For the entries below, report the number of lines where the string "helix" appears, and only that number.

★ ★ ★ ★

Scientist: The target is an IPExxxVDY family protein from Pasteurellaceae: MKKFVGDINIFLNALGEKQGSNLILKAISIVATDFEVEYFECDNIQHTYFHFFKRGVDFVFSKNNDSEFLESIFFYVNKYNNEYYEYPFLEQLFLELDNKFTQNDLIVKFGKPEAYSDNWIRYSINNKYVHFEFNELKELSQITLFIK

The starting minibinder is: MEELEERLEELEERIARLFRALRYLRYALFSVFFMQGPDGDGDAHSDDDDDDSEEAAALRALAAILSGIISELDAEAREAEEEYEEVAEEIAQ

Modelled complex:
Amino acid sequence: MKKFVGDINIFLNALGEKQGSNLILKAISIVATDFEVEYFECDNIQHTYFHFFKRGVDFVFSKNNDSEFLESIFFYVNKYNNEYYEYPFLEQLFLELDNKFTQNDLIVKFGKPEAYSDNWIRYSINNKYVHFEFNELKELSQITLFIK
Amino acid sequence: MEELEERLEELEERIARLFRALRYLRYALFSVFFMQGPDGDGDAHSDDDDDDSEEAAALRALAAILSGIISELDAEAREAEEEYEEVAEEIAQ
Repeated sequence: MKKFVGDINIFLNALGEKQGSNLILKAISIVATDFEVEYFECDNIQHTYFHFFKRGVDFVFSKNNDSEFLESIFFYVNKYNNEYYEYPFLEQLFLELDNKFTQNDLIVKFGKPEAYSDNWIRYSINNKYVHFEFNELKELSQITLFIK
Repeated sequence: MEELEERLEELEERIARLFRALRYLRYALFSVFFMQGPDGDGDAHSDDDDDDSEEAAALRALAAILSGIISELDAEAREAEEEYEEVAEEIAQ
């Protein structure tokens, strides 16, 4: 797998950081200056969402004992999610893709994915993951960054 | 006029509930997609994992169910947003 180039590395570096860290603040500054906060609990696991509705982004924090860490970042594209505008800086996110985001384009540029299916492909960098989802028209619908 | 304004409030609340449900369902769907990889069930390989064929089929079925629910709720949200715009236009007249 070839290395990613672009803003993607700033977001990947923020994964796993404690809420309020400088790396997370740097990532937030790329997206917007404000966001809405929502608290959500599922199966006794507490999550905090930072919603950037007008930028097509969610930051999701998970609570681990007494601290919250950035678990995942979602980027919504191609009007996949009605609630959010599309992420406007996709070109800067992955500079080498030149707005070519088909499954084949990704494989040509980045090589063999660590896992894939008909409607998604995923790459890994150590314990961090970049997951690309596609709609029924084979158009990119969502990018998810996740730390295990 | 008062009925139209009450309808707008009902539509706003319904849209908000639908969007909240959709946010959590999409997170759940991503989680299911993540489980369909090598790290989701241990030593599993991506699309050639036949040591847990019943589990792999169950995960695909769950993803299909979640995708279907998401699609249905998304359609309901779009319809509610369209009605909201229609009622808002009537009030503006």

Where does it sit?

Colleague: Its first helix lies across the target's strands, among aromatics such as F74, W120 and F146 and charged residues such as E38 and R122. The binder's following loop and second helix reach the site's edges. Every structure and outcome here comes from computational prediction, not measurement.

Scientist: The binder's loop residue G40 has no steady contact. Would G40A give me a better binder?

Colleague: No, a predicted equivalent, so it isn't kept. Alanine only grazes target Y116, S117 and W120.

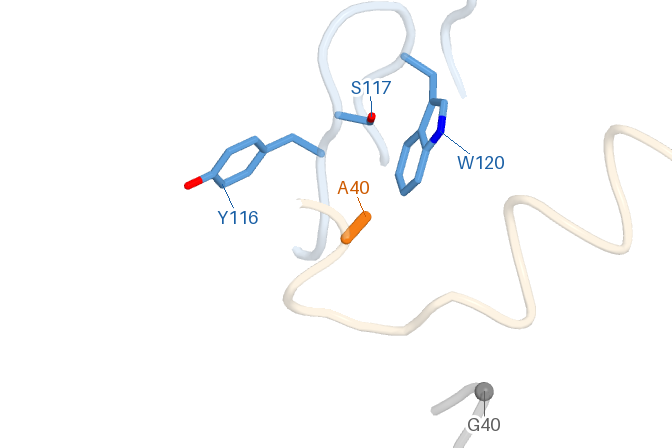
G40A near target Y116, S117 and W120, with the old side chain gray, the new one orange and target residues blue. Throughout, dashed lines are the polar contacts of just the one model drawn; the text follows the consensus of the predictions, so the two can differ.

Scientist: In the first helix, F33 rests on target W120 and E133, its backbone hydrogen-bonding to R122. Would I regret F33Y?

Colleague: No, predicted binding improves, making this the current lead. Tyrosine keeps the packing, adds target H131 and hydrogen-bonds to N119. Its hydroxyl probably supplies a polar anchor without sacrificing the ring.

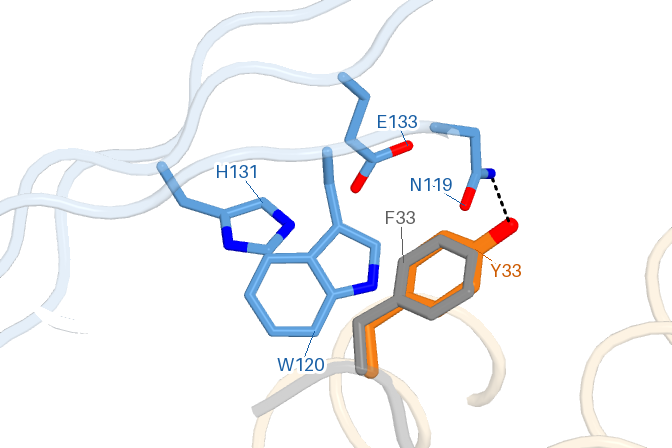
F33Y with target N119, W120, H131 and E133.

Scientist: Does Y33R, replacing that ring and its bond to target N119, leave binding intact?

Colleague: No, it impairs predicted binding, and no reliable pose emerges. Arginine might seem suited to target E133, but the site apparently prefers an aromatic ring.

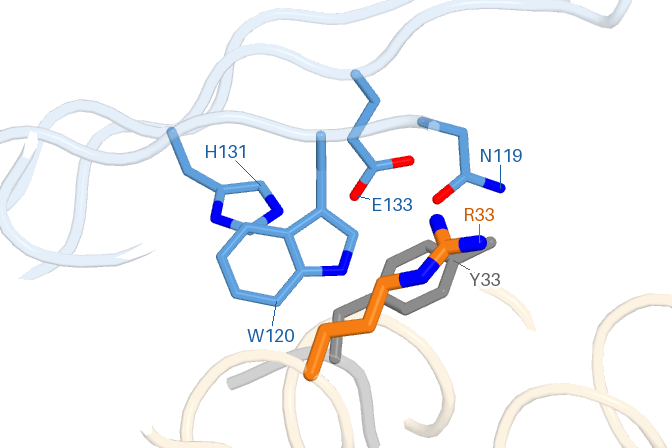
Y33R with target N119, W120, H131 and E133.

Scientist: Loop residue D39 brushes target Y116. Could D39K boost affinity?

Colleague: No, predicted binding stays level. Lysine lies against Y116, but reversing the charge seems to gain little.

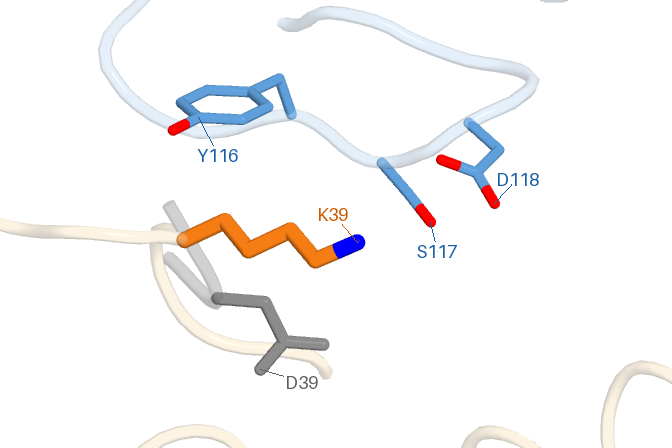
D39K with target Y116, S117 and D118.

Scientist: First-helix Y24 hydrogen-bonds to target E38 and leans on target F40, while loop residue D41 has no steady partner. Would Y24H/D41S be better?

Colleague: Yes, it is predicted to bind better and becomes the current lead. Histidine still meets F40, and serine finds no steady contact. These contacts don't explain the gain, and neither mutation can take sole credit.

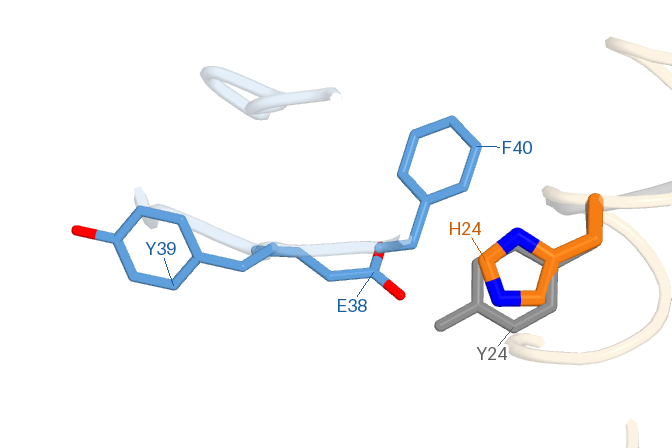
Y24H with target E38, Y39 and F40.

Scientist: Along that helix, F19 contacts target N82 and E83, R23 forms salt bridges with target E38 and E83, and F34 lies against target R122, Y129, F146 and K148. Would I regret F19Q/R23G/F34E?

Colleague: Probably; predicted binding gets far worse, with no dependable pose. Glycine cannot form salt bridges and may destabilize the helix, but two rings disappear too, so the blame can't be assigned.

★ ★ ★ ★

**WRITTEN SOLUTION**
5